大幅に人員再配置
東芝、'15年度は赤字5,500億円。PC/家電の構造改革・青梅事業所は閉鎖/売却
東芝は、2015年度通期の連結業績予想について、営業赤字が3,400億円、純損益でも約5,500億円の赤字となることを発表した。不適切会計に端を発した経営上の不祥事が相次いで発覚し、各事業の損益についても厳しい状況が明らかになったことを受けて、同社はパソコン、映像、白物家電を含む「ライフスタイル事業グループ」について構造改革案を発表した。
国内市場向けのテレビ事業の自社開発・販売の継続、構造改革の詳細については、こちらのニュースでお伝えしている。
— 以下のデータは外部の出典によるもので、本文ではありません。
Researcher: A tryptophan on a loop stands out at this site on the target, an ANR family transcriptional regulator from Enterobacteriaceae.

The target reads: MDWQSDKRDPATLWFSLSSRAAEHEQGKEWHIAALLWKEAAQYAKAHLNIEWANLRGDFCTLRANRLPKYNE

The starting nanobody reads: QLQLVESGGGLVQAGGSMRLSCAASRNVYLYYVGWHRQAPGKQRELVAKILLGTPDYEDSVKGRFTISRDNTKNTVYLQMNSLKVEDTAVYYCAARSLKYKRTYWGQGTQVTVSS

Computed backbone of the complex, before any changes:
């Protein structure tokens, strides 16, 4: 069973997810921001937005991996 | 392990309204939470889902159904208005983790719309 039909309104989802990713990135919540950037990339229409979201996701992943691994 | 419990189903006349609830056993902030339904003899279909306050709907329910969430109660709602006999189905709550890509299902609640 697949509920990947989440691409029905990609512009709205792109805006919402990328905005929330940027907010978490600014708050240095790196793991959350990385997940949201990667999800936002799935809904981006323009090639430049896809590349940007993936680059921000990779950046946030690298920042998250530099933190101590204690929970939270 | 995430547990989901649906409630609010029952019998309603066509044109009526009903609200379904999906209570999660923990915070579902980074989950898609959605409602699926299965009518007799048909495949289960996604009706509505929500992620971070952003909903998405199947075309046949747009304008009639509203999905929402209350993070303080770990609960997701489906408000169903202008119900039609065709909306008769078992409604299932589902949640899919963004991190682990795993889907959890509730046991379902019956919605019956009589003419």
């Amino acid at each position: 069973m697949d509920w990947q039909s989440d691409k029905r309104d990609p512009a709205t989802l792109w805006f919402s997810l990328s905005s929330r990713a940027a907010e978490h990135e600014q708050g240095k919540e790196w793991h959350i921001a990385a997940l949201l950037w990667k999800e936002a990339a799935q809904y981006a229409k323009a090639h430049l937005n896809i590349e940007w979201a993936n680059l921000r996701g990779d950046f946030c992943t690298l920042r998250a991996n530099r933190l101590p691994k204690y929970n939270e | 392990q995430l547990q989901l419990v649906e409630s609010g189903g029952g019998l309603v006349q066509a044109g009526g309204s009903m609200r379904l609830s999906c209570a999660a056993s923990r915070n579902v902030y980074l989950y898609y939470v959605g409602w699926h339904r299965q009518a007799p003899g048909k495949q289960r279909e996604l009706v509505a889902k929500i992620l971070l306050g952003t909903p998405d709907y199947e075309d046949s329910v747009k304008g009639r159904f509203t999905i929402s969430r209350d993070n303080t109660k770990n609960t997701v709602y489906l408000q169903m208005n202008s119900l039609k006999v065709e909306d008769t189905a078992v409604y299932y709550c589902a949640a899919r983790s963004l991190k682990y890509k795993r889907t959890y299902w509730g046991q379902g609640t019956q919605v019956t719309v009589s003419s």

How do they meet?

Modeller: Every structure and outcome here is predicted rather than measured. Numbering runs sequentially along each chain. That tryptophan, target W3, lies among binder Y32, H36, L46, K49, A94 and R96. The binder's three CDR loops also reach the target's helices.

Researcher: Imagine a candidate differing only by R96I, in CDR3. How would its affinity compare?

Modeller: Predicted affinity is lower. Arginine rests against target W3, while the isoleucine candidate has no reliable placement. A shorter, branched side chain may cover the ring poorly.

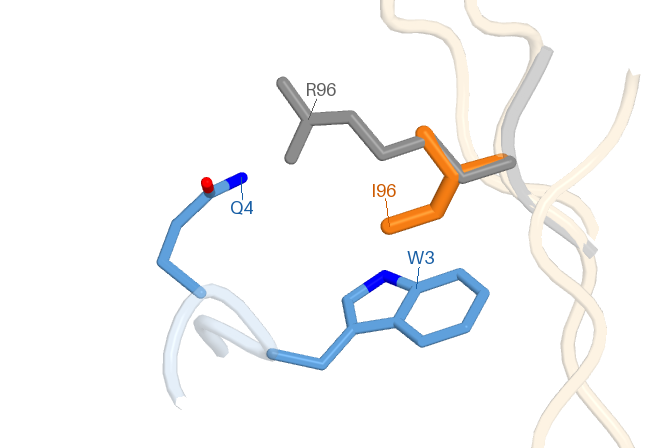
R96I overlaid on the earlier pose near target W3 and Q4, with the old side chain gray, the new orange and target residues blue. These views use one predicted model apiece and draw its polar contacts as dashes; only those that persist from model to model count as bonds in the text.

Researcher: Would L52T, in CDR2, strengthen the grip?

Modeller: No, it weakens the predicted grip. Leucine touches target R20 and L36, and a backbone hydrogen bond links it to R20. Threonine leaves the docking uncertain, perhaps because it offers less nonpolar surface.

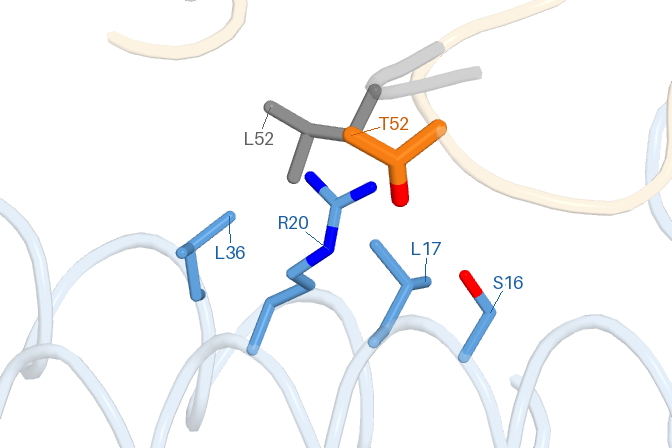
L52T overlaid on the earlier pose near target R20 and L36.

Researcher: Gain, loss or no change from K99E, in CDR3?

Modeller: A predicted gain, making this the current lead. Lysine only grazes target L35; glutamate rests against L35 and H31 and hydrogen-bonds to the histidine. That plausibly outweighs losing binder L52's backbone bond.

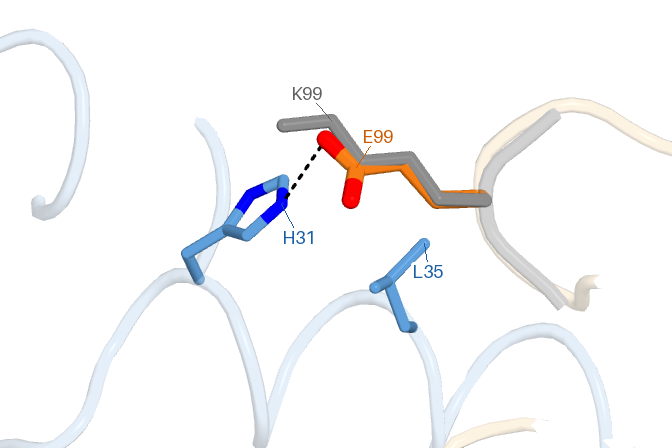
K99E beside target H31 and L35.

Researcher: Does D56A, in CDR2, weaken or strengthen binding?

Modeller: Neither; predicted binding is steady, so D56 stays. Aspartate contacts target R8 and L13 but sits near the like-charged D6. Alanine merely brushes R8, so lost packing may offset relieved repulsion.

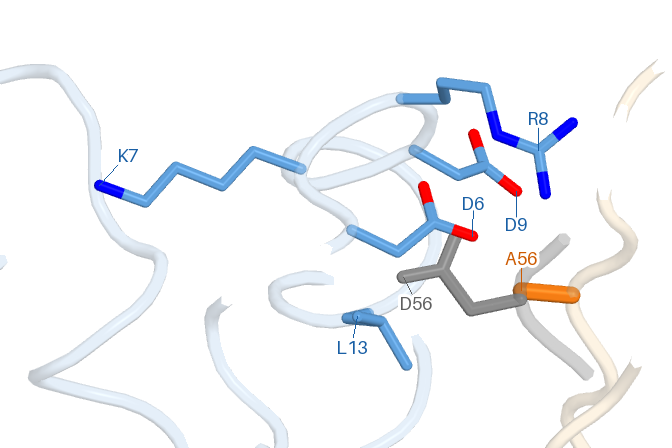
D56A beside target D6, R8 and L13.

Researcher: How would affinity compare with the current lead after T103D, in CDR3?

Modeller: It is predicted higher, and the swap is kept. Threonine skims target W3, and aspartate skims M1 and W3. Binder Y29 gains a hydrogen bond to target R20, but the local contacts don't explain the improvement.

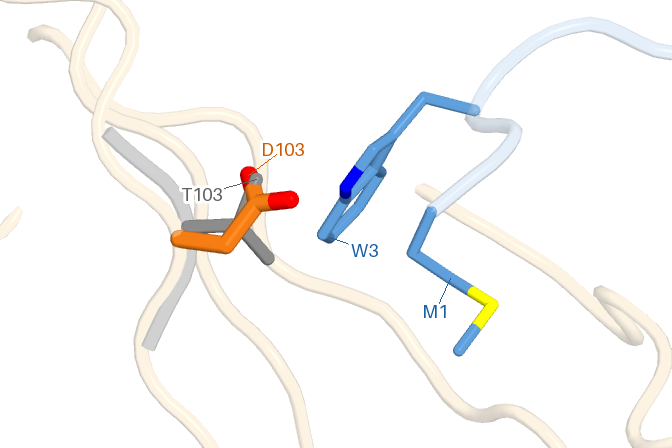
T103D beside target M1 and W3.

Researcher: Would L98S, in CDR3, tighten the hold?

また、ライフスタイル事業グループの資産効率化のため、開発拠点である青梅事業所を閉鎖および売却する方針だ。開示すべき事項を決定した後に、詳細を公表するとしている。
■営業赤字が3,400億円、純損益でも約5,500億円の赤字
東芝は11月7日に公表した3月期 第2四半期決算短信(連結)において未定としていた2015年度の通期連結業績予定について、売上高が約6兆2,000億円、営業赤字が約3,400億円、純損益で約5,500億円を見込むと発表した。これまで課題事業の構造改革について検討を重ね、その影響等を慎重に見極めていたが、以下で紹介する課題事業に対する具体的な構造改革施策を決定したことで、業績予想を算定したとのこと。
営業赤字については、11月5日に公表した連結子会社 東芝テックによる減益損失696億円の計上に加えて、東芝の電力・社会インフラ部本の送変電・配電システム事業で資産価値を見直したことにより約400億円を計上。併せて約1,100億円の営業費用を計上する見込み。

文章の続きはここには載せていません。